Multiple next generation wealth clients reiterated the importance of changing with the times and warned banks against testing their tolerance for high fees, product-pushing and other approaches from the last era.

«I don’t want institutions – like Credit Suisse – to underestimate the loyalty that we do still have to groups. Our parents and grandparents have worked with them for 20, 40, 60 years. The loyalty is there and it’s going to be hard to shake,» said Hayley Mole, senior associate at impact investment and advisory firm Flat World Partners, during a next generation panel hosted by the Swiss bank.

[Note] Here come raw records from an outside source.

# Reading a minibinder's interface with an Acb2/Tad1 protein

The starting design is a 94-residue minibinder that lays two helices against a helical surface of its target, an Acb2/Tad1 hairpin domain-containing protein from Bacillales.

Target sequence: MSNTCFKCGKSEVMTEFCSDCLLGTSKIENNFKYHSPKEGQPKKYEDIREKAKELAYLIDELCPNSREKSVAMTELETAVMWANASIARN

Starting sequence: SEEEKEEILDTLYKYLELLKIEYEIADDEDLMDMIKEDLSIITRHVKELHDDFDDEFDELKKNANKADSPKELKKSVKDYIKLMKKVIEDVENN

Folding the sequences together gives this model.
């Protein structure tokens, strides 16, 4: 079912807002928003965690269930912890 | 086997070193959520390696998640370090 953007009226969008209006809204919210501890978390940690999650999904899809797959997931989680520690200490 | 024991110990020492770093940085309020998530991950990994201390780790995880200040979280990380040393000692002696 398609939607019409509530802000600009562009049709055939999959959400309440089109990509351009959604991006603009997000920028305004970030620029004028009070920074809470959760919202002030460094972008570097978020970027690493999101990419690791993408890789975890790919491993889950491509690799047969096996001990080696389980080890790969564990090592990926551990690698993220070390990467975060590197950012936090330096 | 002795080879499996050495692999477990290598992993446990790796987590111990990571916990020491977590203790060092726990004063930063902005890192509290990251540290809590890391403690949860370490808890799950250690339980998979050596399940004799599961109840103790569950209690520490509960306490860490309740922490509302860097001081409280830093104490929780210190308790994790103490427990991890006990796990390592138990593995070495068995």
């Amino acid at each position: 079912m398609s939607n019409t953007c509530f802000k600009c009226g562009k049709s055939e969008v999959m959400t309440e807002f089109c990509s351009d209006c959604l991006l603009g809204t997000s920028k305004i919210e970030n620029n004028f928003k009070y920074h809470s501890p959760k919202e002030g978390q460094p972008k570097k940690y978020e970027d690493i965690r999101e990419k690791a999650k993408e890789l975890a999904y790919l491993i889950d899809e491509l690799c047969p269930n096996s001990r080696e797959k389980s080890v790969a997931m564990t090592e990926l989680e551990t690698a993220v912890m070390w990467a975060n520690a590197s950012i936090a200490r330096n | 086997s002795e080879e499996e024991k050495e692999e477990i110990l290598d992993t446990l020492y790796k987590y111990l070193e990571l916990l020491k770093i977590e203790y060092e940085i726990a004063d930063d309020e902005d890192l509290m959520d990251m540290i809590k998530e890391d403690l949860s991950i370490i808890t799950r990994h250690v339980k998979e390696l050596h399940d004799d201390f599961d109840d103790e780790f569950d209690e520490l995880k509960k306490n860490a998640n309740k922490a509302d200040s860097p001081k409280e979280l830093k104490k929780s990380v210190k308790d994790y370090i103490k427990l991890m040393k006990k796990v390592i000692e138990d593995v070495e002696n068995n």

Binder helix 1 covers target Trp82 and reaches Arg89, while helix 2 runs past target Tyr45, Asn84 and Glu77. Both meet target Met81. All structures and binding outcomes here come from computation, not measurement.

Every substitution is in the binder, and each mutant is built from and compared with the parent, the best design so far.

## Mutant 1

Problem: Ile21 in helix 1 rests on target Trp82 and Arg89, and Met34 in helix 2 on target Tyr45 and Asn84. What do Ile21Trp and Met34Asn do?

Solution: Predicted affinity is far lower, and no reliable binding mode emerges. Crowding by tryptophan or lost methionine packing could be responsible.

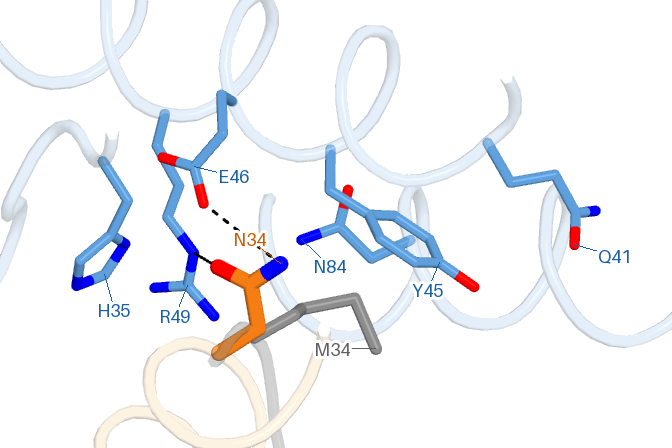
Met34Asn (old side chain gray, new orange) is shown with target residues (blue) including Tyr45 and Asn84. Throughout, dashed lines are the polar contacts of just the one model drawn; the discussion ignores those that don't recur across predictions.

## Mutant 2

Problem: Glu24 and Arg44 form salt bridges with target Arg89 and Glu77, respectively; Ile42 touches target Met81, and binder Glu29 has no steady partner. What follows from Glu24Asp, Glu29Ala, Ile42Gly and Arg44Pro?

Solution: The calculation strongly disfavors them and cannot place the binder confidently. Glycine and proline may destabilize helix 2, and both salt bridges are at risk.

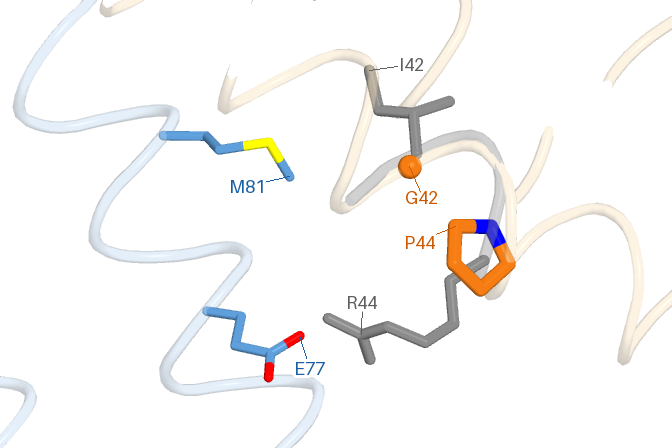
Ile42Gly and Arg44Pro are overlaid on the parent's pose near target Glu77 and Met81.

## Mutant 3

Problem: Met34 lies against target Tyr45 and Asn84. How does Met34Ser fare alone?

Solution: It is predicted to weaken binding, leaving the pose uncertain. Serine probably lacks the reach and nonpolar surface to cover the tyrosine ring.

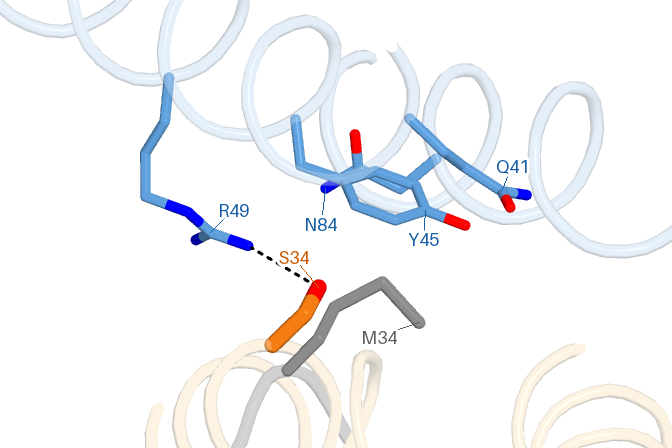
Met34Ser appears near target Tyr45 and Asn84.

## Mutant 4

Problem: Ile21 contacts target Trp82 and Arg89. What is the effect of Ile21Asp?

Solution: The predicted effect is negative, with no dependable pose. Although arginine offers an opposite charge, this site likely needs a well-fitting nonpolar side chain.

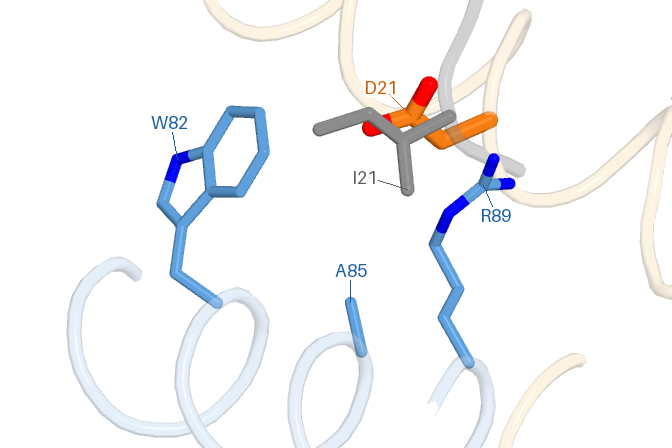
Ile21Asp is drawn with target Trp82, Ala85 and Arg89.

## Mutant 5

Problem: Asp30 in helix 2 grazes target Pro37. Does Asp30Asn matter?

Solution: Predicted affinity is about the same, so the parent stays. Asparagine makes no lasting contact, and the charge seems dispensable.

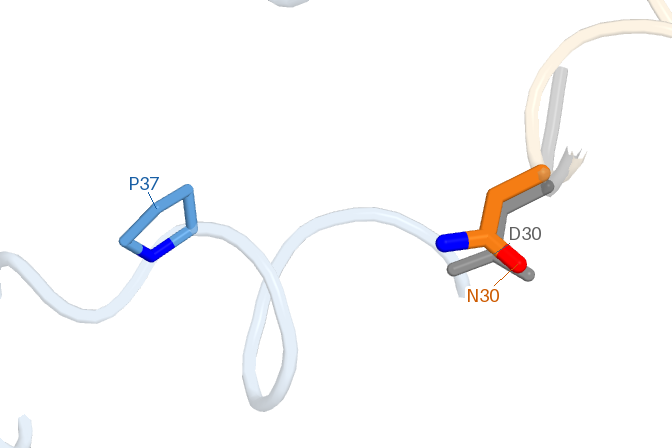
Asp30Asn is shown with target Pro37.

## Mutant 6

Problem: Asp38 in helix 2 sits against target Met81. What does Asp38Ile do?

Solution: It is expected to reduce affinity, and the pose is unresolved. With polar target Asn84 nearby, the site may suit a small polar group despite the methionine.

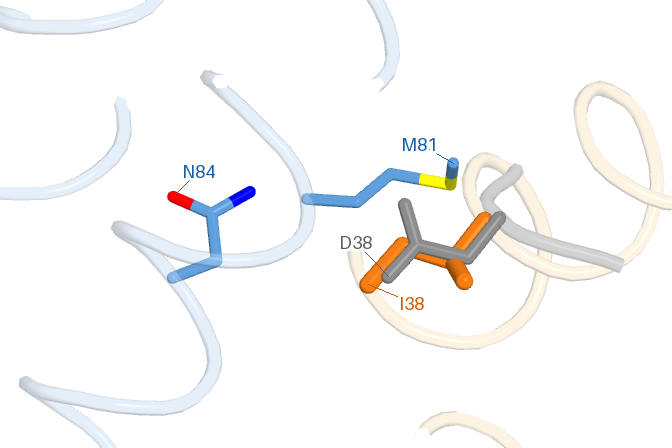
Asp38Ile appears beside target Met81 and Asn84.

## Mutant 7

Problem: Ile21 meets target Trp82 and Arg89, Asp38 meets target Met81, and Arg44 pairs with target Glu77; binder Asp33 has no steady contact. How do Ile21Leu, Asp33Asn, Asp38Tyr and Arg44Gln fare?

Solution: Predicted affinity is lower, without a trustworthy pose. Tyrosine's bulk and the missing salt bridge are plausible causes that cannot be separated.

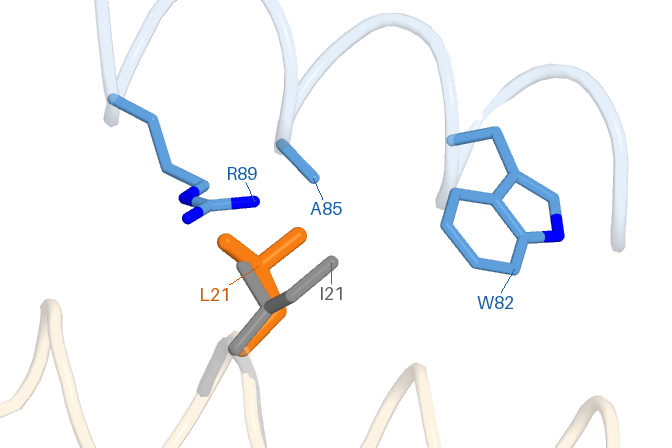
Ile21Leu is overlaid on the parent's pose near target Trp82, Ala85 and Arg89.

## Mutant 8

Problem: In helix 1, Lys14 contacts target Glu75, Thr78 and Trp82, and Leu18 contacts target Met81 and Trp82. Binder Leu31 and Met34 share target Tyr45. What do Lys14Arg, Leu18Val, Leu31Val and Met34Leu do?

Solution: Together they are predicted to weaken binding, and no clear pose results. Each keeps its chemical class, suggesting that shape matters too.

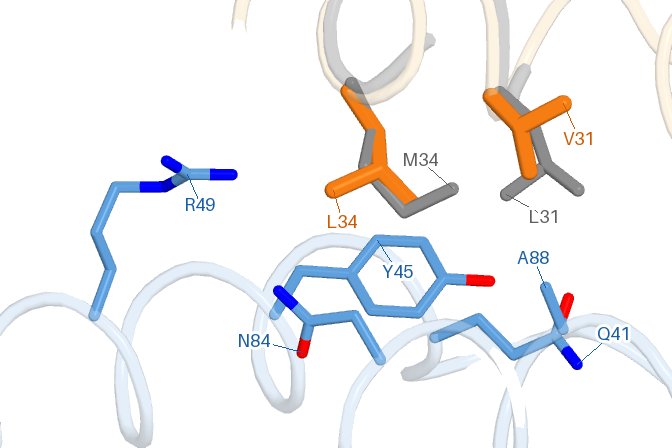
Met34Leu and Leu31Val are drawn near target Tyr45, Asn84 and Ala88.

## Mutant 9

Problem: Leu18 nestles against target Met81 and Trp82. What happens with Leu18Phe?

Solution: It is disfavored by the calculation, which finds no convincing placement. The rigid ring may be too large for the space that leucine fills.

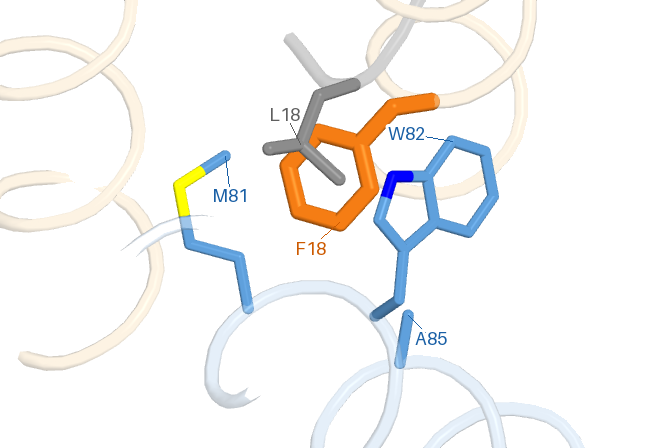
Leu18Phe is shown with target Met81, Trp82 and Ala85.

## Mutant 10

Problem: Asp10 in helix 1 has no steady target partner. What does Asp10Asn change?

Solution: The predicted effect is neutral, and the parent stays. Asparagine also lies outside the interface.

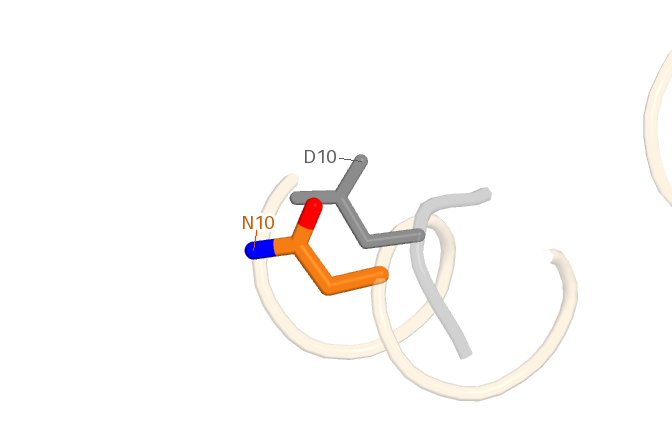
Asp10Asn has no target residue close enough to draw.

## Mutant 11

Nonetheless, Mole – who is also the president of Young Investors Organization, an independent next generation network sponsored by Credit Suisse – warned the industry against taking advantage of that loyalty, stressing that next generation clients are «savvy». 

«We understand what fees we are being charged. We understand where shortcuts are being taken. There’s only so far that loyalty will go.»

More Client Due Diligence, Less Profiling

«Sometimes where you speak to private bankers, they presume – because you’re a woman and because you're next generation – you spent your life lying next to a pool and you have no knowledge of finance or business, whatsoever,» said Heleen van Poecke, CEO and founder of B2B sustainability software solutions provider KEY ESG.

Van Poecke cites an example of a meeting with a relationship manager at an unnamed private bank where she was spoken to in elementary terms despite her readily available financial background online.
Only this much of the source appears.